[Available data Boundary: Start]
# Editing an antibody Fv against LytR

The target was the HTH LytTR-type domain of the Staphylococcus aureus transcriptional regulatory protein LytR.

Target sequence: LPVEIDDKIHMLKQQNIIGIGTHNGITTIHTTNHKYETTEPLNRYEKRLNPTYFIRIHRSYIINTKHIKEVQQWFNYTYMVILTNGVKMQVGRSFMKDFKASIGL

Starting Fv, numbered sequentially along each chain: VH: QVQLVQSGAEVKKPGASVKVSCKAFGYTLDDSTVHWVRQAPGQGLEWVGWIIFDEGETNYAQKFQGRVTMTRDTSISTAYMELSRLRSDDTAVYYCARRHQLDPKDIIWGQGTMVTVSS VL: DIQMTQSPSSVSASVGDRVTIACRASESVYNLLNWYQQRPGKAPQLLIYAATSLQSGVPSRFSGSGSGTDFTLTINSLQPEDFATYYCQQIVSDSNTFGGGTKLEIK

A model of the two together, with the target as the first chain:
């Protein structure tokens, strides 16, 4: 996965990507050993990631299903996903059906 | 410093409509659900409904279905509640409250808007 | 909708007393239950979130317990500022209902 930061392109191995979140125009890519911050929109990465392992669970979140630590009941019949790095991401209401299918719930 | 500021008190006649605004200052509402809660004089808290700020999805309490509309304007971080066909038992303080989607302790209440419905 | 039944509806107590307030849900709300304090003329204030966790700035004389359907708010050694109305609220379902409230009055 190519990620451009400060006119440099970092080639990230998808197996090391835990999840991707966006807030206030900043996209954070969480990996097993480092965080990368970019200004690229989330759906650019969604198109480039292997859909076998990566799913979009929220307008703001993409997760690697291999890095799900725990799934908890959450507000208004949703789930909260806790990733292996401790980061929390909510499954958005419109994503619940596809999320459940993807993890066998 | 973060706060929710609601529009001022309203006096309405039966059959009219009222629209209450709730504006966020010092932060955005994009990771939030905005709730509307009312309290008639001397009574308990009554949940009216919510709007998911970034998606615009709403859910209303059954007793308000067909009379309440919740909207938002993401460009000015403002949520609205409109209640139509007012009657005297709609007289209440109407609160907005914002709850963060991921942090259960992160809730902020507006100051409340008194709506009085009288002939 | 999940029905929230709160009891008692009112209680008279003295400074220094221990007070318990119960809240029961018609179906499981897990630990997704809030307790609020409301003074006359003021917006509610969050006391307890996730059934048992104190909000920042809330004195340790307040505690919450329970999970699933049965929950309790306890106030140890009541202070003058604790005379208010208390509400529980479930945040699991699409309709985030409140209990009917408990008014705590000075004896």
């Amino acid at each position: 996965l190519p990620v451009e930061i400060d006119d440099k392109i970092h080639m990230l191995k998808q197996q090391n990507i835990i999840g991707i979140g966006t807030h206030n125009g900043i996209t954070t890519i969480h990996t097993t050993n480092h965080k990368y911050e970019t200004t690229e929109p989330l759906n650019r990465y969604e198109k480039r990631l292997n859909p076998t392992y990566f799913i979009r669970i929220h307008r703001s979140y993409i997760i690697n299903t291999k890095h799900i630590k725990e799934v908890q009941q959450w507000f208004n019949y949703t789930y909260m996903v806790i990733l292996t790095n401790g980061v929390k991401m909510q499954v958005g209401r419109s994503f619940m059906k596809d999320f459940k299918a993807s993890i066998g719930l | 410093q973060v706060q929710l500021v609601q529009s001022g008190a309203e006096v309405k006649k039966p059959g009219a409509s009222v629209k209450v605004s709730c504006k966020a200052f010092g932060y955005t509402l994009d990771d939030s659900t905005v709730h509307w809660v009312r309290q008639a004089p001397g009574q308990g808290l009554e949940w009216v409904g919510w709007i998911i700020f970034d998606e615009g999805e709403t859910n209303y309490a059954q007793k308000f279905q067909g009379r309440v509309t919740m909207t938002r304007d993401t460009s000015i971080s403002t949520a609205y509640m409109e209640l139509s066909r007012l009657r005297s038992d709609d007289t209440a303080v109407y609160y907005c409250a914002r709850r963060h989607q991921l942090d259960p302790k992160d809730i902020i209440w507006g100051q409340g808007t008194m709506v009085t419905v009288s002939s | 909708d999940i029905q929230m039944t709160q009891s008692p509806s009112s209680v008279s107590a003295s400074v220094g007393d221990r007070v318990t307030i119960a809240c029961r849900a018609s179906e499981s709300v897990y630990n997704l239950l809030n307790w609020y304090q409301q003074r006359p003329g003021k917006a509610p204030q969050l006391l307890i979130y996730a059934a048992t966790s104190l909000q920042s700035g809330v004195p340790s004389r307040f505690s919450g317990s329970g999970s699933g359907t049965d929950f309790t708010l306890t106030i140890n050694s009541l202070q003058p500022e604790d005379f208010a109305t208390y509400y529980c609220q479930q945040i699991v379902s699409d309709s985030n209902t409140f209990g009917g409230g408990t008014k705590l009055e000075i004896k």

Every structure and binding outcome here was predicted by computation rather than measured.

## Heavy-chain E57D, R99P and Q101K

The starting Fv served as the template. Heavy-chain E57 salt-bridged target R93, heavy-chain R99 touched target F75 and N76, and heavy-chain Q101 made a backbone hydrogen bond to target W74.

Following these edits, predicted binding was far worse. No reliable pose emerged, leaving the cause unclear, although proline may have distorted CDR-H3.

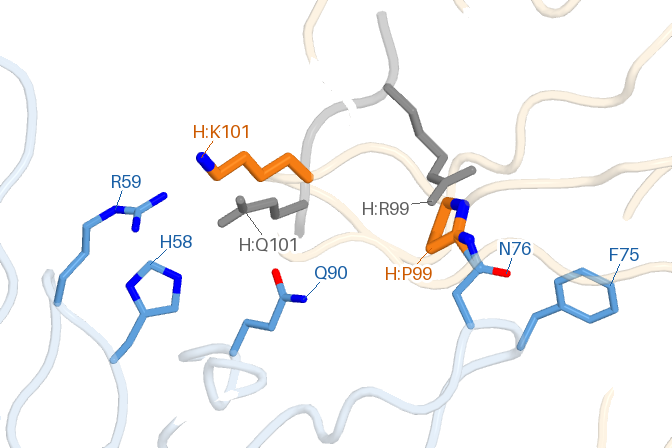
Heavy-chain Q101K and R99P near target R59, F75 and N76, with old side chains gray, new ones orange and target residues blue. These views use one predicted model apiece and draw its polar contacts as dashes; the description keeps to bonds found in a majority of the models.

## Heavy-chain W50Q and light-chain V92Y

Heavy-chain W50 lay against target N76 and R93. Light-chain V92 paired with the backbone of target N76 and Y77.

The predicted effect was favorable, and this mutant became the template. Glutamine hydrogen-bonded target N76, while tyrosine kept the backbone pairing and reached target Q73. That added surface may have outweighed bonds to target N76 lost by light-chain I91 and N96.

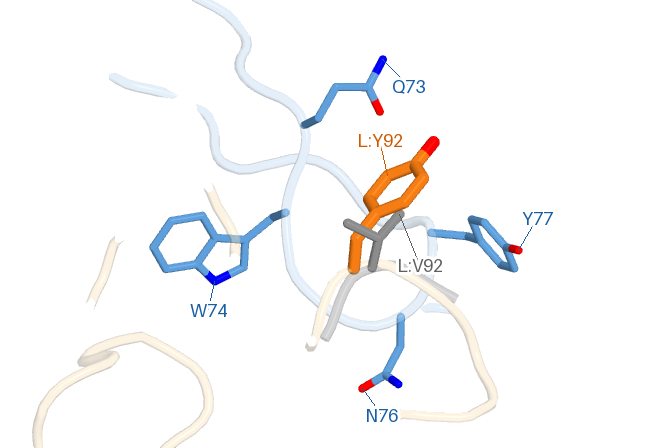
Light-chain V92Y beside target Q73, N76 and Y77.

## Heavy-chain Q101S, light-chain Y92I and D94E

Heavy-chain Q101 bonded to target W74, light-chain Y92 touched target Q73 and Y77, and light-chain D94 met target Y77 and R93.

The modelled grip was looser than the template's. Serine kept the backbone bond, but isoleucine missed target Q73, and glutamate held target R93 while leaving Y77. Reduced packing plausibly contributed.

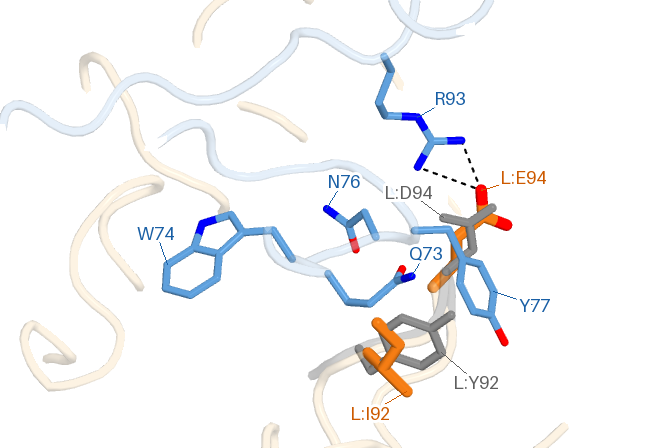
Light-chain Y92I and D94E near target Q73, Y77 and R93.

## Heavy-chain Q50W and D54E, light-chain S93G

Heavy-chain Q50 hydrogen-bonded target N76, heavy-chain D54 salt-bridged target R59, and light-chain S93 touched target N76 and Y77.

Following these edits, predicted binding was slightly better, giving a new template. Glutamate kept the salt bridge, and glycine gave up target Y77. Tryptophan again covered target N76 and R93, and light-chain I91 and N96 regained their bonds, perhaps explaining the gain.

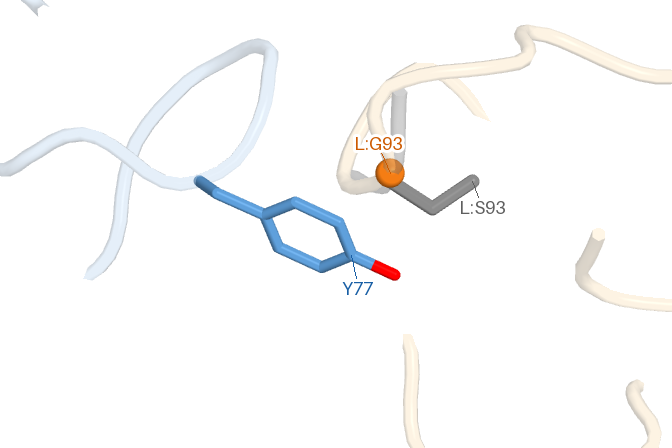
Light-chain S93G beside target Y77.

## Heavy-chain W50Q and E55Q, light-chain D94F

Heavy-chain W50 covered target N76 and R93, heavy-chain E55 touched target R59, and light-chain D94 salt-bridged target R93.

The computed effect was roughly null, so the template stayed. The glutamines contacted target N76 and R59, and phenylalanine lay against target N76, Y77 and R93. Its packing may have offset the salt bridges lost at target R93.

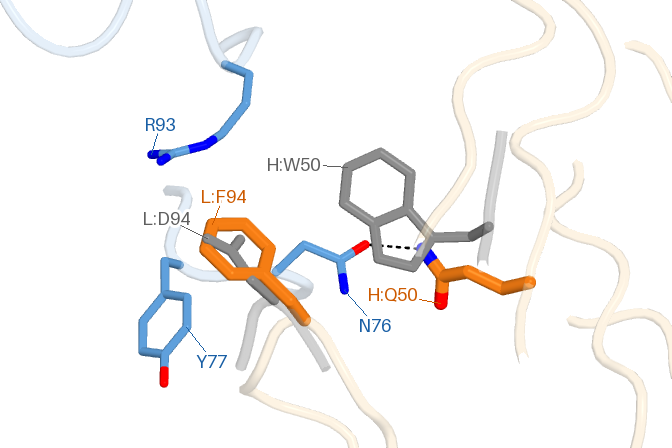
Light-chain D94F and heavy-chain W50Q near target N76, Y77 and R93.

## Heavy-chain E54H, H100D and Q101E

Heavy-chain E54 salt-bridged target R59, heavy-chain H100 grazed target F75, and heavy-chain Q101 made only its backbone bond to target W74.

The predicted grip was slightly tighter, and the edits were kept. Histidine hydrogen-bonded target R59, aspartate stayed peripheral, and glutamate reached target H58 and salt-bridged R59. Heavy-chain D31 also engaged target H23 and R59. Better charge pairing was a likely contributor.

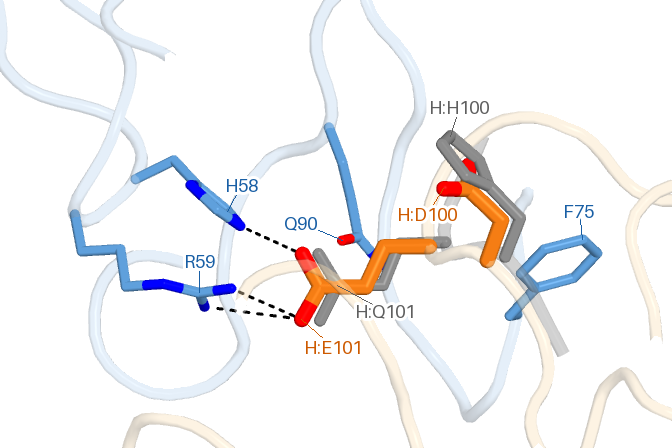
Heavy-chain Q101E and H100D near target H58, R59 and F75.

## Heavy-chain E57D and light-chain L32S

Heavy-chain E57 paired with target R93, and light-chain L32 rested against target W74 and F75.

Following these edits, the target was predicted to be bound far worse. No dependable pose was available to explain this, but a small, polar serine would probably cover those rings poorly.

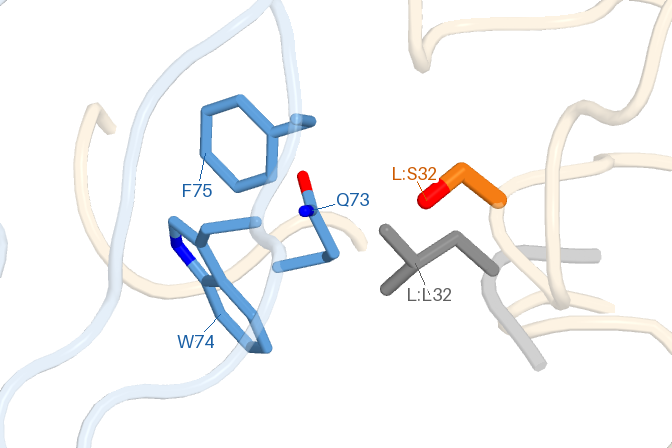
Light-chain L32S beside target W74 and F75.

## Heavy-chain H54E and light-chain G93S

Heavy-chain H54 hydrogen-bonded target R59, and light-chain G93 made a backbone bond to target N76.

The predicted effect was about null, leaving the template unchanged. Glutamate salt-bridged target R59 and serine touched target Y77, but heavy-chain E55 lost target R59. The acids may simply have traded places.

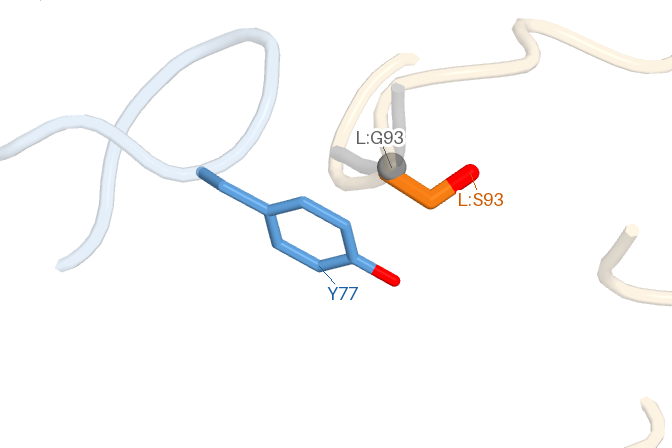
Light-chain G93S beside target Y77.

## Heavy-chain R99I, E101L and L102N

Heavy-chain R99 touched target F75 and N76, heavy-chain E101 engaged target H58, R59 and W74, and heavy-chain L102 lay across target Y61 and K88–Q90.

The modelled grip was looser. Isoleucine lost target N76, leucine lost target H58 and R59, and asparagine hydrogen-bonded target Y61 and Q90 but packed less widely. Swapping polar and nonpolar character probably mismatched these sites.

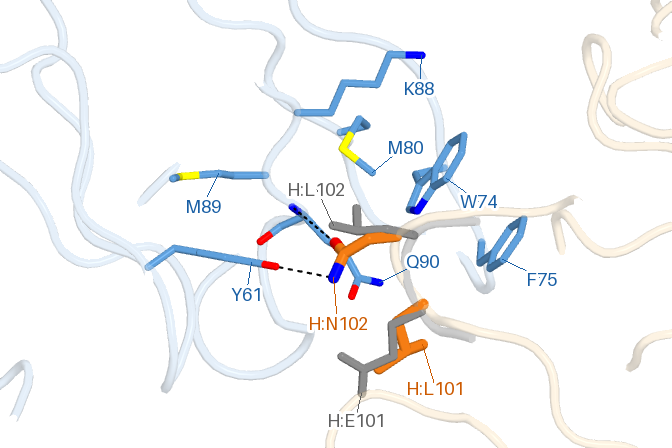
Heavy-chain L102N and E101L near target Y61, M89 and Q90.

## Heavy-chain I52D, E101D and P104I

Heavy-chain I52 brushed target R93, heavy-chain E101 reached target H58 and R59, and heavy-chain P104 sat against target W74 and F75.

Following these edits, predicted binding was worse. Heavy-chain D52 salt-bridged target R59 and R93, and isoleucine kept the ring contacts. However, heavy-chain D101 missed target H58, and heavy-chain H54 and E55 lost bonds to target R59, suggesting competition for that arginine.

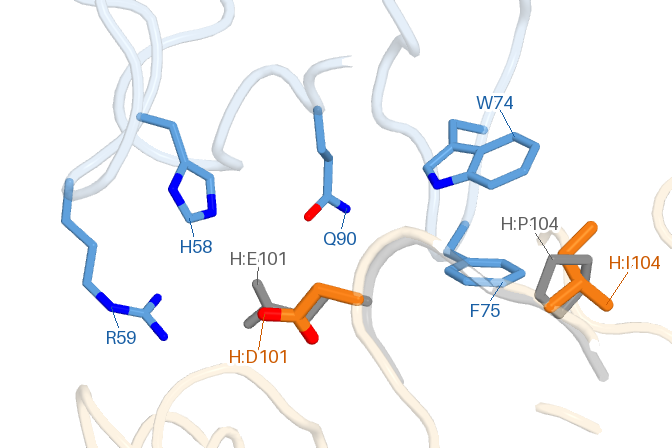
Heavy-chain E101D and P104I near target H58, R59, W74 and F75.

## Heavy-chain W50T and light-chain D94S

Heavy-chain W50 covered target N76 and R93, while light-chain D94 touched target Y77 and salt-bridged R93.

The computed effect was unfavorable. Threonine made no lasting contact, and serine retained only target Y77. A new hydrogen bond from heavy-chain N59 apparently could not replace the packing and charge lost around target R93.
[Available data Boundary: End]
[Available data Boundary: Start]
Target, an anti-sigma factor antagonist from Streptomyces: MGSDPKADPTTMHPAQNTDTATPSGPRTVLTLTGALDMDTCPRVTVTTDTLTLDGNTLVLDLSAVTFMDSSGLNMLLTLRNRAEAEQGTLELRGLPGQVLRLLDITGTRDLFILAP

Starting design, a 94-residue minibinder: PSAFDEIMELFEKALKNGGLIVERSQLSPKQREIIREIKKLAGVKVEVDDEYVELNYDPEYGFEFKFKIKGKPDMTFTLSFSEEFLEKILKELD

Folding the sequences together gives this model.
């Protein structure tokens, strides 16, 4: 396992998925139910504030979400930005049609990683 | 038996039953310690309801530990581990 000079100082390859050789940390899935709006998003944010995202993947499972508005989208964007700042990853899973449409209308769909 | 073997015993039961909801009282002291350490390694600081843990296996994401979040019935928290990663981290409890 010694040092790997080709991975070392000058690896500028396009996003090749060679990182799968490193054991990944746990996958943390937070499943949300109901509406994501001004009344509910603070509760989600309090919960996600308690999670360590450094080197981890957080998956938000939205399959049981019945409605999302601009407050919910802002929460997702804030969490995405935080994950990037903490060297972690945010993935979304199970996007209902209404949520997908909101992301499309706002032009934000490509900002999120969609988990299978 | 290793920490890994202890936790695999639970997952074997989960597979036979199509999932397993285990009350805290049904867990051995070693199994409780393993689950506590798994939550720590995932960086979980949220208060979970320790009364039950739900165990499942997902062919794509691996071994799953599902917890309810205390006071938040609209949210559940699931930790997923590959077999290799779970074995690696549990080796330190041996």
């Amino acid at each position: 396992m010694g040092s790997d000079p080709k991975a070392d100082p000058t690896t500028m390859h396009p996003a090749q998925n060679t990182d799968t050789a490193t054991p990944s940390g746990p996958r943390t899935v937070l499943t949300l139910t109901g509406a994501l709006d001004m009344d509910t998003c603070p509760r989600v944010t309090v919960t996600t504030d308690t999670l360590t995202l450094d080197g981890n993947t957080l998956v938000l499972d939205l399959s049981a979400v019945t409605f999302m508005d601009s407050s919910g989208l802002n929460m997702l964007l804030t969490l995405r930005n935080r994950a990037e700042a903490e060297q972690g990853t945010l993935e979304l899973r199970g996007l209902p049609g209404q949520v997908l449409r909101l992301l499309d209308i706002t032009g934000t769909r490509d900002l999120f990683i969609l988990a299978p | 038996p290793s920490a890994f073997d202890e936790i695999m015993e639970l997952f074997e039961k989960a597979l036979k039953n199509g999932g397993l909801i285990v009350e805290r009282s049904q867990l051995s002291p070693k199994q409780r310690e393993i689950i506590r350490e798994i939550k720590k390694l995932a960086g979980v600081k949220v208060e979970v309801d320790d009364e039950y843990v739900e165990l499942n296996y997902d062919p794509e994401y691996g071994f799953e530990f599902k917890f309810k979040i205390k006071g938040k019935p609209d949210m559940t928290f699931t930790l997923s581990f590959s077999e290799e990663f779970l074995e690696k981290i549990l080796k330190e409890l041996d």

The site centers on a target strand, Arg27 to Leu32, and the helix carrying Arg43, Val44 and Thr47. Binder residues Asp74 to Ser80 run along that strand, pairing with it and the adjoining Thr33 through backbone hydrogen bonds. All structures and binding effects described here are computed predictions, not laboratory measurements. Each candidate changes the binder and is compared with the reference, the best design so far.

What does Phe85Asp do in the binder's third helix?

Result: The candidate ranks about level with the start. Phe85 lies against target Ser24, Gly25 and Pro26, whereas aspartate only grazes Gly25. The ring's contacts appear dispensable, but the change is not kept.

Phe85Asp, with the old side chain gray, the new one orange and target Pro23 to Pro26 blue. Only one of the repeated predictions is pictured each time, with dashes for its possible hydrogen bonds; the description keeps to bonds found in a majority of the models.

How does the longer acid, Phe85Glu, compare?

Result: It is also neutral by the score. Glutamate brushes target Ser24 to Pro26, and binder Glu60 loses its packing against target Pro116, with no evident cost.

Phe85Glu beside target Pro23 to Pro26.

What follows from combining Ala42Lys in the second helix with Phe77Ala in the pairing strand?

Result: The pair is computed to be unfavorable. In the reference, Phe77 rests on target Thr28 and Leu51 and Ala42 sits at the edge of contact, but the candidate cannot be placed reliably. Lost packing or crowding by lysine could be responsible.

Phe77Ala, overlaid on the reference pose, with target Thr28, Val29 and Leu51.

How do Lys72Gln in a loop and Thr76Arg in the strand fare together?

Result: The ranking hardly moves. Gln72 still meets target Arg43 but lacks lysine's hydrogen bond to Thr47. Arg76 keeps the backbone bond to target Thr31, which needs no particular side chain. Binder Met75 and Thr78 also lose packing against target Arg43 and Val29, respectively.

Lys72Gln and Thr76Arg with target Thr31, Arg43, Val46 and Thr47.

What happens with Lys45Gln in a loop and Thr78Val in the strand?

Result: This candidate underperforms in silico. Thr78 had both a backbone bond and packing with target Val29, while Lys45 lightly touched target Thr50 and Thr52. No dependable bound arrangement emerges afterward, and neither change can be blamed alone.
[Available data Boundary: End]
Copy every line from the records above that contains the string "covered".

• **Finished task**:
Following these edits, predicted binding was slightly better, giving a new template. Glutamate kept the salt bridge, and glycine gave up target Y77. Tryptophan again covered target N76 and R93, and light-chain I91 and N96 regained their bonds, perhaps explaining the gain.
Heavy-chain W50 covered target N76 and R93, heavy-chain E55 touched target R59, and light-chain D94 salt-bridged target R93.
Heavy-chain W50 covered target N76 and R93, while light-chain D94 touched target Y77 and salt-bridged R93.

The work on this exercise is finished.